# About this task
How many lines of the data contain "minibinder"? Reply with the number alone.

════════════════

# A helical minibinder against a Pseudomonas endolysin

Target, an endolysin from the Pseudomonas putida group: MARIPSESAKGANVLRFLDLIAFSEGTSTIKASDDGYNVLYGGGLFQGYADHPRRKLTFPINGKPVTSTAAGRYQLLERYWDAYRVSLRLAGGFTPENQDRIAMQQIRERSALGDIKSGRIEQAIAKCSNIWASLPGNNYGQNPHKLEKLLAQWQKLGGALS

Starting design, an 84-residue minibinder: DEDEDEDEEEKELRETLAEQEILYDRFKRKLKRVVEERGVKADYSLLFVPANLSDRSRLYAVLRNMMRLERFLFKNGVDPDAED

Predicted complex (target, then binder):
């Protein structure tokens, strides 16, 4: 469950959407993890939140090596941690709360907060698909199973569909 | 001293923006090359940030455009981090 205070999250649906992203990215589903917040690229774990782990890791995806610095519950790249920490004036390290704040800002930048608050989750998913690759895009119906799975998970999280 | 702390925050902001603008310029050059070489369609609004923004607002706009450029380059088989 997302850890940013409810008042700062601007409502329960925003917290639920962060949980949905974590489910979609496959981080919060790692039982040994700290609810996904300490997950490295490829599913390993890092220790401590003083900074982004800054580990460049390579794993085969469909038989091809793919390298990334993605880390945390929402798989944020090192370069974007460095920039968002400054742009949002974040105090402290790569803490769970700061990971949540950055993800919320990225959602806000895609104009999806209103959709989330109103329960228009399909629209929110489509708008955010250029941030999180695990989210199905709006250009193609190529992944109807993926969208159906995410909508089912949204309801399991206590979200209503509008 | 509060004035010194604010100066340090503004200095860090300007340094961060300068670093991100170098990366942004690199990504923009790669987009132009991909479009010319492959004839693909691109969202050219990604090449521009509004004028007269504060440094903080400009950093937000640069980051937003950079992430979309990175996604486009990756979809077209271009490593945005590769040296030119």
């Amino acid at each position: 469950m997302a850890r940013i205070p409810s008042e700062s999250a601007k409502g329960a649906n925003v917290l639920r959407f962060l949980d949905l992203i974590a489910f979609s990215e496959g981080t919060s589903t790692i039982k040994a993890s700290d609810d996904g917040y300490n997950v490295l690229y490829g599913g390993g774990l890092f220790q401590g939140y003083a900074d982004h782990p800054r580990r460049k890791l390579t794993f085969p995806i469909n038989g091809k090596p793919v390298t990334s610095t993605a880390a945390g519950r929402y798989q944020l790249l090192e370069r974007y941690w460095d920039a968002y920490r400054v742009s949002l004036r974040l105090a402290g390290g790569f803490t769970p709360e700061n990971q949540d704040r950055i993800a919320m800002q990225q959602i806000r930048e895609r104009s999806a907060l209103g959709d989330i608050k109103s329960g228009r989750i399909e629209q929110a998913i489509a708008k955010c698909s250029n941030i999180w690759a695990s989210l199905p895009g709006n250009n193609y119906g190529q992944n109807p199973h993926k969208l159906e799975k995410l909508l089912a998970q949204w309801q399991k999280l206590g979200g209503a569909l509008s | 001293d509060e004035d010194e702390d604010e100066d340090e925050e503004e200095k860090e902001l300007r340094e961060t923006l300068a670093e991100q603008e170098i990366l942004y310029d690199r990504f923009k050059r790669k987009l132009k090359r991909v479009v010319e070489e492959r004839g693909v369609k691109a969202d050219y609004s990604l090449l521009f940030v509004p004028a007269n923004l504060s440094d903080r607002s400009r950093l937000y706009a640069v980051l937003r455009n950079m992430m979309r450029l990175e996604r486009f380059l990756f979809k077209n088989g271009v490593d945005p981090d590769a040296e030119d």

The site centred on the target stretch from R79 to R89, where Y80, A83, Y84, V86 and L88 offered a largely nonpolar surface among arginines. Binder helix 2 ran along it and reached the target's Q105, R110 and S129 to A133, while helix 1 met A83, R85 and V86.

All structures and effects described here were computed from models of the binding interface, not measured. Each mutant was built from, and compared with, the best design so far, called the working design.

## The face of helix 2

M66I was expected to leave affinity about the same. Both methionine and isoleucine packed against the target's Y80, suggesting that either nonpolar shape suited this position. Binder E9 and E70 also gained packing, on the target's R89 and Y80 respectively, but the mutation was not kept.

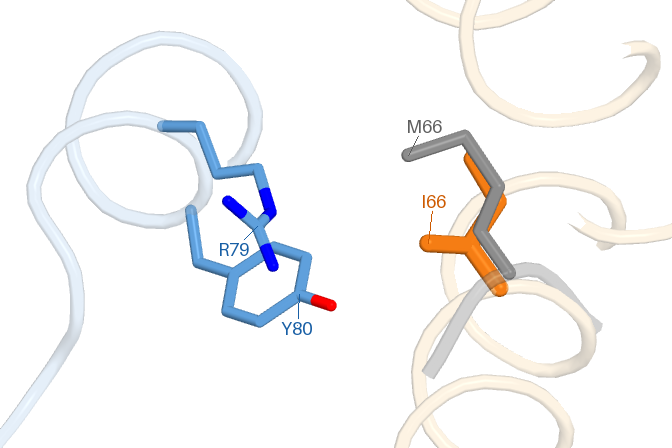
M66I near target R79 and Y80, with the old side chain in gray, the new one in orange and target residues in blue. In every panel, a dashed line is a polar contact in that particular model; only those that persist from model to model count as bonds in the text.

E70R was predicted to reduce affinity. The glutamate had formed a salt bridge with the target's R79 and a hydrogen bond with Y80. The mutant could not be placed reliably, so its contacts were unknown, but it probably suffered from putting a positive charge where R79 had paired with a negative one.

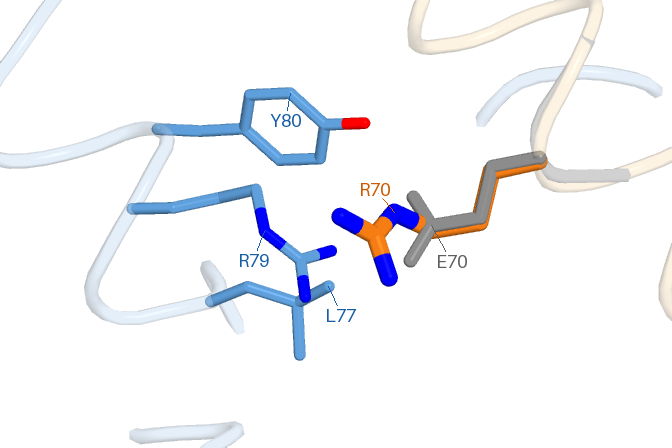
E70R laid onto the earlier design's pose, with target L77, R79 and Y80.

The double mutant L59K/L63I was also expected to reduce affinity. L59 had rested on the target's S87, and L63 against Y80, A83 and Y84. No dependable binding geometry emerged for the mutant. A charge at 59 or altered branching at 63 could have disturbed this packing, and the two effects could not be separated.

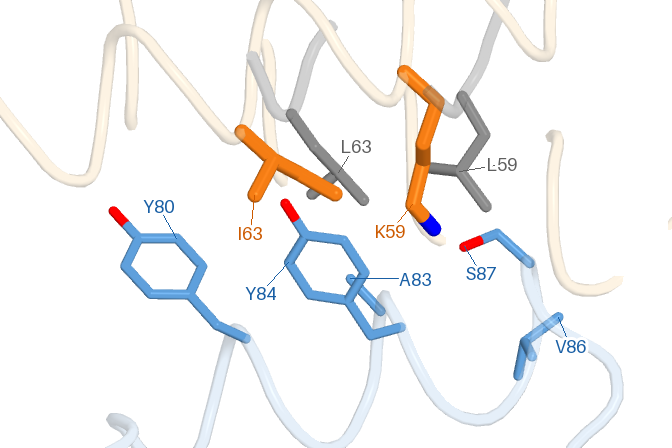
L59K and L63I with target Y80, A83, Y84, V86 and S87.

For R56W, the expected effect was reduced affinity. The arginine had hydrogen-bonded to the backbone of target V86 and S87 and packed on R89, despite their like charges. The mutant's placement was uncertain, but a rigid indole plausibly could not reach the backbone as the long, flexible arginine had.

════════════════

# Answer to this problem
2